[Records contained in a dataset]
# # # #

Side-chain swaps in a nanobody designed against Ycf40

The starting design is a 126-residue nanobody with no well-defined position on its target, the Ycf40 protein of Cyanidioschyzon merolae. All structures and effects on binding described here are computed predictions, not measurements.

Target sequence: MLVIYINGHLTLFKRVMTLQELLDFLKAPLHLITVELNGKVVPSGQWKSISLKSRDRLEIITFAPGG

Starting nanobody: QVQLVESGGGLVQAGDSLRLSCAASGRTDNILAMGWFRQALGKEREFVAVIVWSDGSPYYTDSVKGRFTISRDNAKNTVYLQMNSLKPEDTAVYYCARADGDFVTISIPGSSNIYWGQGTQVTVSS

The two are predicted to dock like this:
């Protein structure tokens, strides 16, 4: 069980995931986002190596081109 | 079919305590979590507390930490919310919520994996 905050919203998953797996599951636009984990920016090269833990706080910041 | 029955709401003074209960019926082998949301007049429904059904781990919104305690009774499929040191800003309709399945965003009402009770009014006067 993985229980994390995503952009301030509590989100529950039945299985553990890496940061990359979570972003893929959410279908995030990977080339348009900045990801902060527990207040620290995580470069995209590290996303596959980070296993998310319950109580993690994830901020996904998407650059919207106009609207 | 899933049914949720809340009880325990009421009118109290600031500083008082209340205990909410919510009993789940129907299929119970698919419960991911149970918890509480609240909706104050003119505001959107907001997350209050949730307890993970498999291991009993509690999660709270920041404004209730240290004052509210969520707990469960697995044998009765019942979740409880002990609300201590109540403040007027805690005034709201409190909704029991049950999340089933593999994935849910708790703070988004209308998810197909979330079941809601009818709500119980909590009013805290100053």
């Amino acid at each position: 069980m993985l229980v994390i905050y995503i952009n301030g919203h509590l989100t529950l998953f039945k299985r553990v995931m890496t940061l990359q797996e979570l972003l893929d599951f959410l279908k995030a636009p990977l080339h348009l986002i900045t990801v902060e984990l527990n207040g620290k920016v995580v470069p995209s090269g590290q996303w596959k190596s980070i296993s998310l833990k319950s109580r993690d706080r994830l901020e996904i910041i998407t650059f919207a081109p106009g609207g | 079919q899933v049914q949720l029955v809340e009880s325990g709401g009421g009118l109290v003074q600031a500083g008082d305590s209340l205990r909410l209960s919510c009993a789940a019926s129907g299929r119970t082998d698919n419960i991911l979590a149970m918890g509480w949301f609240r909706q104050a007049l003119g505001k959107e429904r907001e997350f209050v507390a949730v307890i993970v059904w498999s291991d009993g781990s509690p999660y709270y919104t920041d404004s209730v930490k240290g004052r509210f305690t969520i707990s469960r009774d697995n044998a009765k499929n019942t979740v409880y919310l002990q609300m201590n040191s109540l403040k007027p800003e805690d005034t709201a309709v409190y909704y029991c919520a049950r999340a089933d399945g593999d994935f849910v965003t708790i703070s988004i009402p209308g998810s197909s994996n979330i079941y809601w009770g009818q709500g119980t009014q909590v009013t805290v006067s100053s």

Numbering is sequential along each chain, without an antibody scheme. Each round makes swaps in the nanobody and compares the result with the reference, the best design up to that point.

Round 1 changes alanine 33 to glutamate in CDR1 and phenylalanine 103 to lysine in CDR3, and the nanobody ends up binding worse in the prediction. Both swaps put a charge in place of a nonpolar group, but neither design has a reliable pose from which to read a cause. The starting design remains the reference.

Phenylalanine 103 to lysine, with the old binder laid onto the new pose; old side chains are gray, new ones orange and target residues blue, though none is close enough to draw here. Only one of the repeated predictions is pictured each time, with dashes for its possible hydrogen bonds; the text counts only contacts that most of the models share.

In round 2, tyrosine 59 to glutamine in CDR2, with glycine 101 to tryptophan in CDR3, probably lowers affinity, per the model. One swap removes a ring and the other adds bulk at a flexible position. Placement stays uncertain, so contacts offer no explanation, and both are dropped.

# # # #

WHAT THE TASK ASKS: Give back the lines of the data exactly as they are written, from the first line through the line containing "The two are".

ANSWER TO THIS TASK:
Side-chain swaps in a nanobody designed against Ycf40

The starting design is a 126-residue nanobody with no well-defined position on its target, the Ycf40 protein of Cyanidioschyzon merolae. All structures and effects on binding described here are computed predictions, not measurements.

Target sequence: MLVIYINGHLTLFKRVMTLQELLDFLKAPLHLITVELNGKVVPSGQWKSISLKSRDRLEIITFAPGG

Starting nanobody: QVQLVESGGGLVQAGDSLRLSCAASGRTDNILAMGWFRQALGKEREFVAVIVWSDGSPYYTDSVKGRFTISRDNAKNTVYLQMNSLKPEDTAVYYCARADGDFVTISIPGSSNIYWGQGTQVTVSS

The two are predicted to dock like this:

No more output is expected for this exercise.